31 January 2013

Hidden heart (updated)

What to make of this story in the Wall Street Journal, reporting studies that highlight the health disbenefits of running, and entitled somewhat sensationally "One running shoe in the grave" (at least it doesn't say "trainer", or in American English "sneaker")? First and foremost, I suspect, that you can find medical evidence to back up any argument you might wish to make. Indeed, the article quotes a couple of docs, who seem to be getting a bit too personal.

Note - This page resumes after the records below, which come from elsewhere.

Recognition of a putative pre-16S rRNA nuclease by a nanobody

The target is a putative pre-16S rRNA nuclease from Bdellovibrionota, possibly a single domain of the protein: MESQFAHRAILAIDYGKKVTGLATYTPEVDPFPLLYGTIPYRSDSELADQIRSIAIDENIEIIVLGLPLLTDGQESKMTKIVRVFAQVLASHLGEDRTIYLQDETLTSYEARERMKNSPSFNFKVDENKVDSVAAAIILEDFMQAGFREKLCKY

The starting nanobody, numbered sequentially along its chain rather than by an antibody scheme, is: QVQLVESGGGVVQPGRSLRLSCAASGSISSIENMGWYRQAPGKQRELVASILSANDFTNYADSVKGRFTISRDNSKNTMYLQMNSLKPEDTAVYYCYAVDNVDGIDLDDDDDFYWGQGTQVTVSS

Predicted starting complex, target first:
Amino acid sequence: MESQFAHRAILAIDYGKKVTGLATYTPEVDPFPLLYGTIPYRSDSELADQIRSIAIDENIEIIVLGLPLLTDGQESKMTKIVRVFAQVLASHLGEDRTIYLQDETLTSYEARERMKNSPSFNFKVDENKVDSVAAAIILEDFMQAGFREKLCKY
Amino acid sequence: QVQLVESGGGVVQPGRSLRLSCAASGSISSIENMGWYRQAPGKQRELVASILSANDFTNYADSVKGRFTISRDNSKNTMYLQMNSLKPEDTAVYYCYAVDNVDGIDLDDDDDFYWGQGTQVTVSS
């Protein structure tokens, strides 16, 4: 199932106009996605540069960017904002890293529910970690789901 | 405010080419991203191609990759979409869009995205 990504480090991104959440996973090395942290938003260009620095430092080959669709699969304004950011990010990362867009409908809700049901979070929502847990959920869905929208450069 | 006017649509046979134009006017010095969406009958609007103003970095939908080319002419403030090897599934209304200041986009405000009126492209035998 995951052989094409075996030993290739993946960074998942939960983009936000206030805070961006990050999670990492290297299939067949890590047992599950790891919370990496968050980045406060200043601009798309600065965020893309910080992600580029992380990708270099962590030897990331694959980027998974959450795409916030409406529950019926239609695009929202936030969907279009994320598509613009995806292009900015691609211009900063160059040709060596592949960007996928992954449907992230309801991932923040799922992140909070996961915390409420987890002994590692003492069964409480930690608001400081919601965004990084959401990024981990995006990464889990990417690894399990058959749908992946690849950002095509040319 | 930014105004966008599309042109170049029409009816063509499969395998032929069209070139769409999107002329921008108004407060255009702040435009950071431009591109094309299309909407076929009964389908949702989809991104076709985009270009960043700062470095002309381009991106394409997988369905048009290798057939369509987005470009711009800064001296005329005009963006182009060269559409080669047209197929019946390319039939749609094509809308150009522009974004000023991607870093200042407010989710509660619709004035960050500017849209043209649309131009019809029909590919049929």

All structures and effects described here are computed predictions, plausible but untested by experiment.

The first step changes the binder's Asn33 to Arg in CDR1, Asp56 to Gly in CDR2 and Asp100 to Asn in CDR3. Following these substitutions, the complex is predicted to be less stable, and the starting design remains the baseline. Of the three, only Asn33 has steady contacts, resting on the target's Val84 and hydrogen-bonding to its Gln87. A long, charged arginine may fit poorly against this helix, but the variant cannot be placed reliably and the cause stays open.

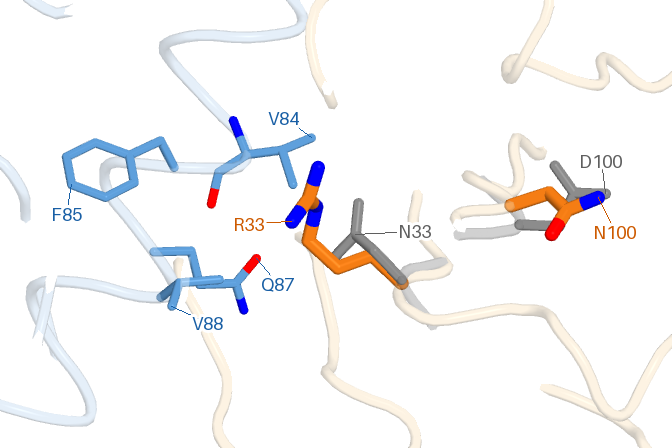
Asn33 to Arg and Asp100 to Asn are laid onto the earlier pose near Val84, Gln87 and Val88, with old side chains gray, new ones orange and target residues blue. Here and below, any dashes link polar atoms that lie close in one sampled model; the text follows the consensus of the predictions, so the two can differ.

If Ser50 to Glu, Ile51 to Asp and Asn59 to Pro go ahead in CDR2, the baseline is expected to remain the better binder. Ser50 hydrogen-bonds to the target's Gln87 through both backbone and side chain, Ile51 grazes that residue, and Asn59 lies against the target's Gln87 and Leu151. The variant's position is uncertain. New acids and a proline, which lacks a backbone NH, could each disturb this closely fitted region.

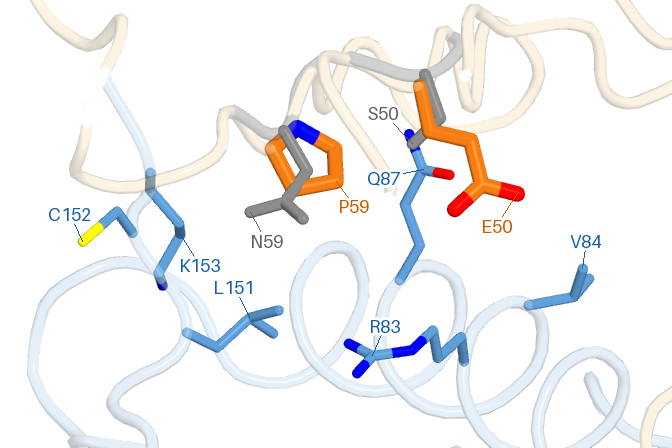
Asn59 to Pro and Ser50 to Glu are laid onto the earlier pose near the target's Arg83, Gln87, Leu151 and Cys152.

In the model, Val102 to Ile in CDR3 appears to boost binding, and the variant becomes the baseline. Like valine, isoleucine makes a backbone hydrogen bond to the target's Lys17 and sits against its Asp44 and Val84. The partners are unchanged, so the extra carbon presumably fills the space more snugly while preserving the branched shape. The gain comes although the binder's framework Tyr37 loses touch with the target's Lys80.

It's almost axiomatic that if you go to the doctor with a running injury you will be advised to stop running. My former GP was a member of the same running club as me, so I doubt that would have happened, although I can't now be sure how it might turn out, since her retirement: but running injuries aren't matters with which to trouble the National Health Service, which has its hands full with people who have no intention of living a healthy life, and perhaps no idea how to recognise one - who get their nutritional advice from TV ads, perhaps ... Visiting the doctor entails a long wait (well, too long for an impatient patient like me), first to get a date and then at the surgery. Running injuries are for Sharon to help me sort out, unless there's some additional element like putting my foot in a hole in an Oxford pavement while executing a sharp turn at high speed as I did in the Teddy Hall relay several years ago. That merited an X-ray, if only to support a possible claim (which I didn't make anyway).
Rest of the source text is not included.